Digital art by Katherine
“Malcolm’s book is not really much concerned with Sylvia Plath, and not at all with her poetry. It is deeply concerned with the nastiness of biography, and with interviewing, and the impossibility of objectivity. There is a good deal of knockabout stuff, like the statement that biography is ‘the medium through which the remaining secrets of the famous dead are taken from them and dumped out in full view of the world’. The biographer is a burglar, rifling through drawers, driven by voyeurism and busybodyism, and seeking stolen goods. Biographer and reader, each as despicable as the other, tiptoe down corridors together, ‘to stand in front of the bedroom door and try to peep through the keyhole’. Sometimes they do; but then again, not always. Biography may concern itself with the shape of a life, with its human, historical and cultural context. It may wish to do justice to one who has not yet received it. It may uncover aspects of history that have been overlooked, or examine the interaction between the events of a life and the work produced. And sexual secrets may legitimately be discussed: how could Andrew Hodge’s superb life of Alan Turing have been written without considering Turing’s homosexuality? You don’t have to be the slobbering voyeur Malcolm loves to conjure up to think that a complete portrait of a human being is better than a partial one.

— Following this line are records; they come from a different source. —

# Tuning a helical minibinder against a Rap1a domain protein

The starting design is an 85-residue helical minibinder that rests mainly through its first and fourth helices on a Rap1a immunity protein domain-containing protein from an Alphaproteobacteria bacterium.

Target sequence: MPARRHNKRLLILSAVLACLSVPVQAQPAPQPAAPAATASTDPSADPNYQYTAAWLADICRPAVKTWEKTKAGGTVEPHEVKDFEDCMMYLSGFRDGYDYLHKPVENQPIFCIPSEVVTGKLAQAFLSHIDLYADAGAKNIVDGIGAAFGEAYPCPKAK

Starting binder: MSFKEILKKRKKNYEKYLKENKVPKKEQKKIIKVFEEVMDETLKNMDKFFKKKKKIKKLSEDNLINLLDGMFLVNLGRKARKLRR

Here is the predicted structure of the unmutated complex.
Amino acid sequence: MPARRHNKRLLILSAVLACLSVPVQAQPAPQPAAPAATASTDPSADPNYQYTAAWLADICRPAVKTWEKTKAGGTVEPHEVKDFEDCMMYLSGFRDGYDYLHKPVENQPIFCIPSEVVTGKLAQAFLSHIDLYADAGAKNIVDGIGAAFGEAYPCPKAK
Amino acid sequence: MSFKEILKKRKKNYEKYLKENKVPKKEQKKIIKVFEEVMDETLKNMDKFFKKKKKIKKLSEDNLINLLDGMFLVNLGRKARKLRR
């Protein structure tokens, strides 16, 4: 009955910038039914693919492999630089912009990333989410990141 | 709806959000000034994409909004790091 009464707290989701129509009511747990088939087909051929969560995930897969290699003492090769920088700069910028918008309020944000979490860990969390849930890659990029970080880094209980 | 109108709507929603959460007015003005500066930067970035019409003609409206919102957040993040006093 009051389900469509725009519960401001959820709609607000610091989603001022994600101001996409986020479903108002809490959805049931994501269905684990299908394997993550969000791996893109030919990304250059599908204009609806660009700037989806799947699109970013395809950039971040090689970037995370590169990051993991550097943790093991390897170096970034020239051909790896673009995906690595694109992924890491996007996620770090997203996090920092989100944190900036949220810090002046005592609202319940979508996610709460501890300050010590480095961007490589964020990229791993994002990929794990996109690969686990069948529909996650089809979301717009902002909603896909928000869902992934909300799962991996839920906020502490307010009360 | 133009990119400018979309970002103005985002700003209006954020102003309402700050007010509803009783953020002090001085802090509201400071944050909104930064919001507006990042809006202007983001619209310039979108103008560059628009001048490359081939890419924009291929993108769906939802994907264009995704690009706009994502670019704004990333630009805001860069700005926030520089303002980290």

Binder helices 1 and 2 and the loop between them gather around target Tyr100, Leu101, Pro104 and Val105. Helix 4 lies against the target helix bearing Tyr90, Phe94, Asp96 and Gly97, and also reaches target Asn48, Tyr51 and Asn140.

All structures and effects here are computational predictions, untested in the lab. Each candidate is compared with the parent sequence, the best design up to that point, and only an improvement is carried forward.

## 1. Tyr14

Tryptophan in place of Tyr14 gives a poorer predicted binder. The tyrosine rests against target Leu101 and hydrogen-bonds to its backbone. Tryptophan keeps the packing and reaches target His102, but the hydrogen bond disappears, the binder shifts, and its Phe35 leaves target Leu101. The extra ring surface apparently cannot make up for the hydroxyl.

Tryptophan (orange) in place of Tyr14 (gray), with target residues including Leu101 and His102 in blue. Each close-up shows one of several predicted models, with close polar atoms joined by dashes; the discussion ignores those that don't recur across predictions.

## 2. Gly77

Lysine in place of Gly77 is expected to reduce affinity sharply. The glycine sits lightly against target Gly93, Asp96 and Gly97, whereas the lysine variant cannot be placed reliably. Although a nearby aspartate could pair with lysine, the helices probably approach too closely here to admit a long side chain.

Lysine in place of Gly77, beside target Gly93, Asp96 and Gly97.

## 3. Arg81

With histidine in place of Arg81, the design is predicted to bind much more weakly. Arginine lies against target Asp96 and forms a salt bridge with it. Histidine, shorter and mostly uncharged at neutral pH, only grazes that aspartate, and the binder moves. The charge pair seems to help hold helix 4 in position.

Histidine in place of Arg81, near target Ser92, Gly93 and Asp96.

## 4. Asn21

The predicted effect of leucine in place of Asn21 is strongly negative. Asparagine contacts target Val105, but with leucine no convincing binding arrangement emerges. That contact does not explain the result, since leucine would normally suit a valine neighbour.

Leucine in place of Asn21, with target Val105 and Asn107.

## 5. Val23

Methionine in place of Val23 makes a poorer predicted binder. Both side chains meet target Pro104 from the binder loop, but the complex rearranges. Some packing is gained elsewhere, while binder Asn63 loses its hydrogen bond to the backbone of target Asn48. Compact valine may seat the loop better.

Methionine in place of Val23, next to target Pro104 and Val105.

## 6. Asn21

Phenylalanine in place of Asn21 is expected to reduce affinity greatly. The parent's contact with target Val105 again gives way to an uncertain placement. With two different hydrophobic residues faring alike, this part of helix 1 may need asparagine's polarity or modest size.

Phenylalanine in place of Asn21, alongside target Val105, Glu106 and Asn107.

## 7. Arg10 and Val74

Another of Malcolm’s fixed ideas is that the 1950s were a particularly low and dishonest period. Journalists love to fix labels on decades, but it is a lazy device. We are told that Plath formed part of an ‘uneasy, shifty-eyed generation’, always keeping up a pretence about something; and that she looked a thoroughly ‘vacuous girl of the Fifties, with dark lipstick and blonde hair’. There was also, it seems, a special breed of young men who flourished in ‘the Eisenhower Fifties’, ‘thin, nervous, little, moody, sickly’ young men, they were, but perversely attractive to women. Yes, I remember them well, but there are still some of them around in the Nineties; there are still shifty eyes, too, and people pretending, and even dark lipstick and blonde hair.
Sometimes Malcolm does hit the nail on the head. She is right when she says that the story of Plath is trapped for ever at the terrible raw moment of her suicide, whereas most people get through their marital storms into calmer waters. She is also honest in declaring that she has decided to take the Hugheses’ side against their critics, even though Ted Hughes refused to talk to her, and even though she puts in a stinging reference to how one ‘cannot help wondering about the emotions of the man for whom (Olwyn) is sacrificing herself, as he observes it from his cover’.”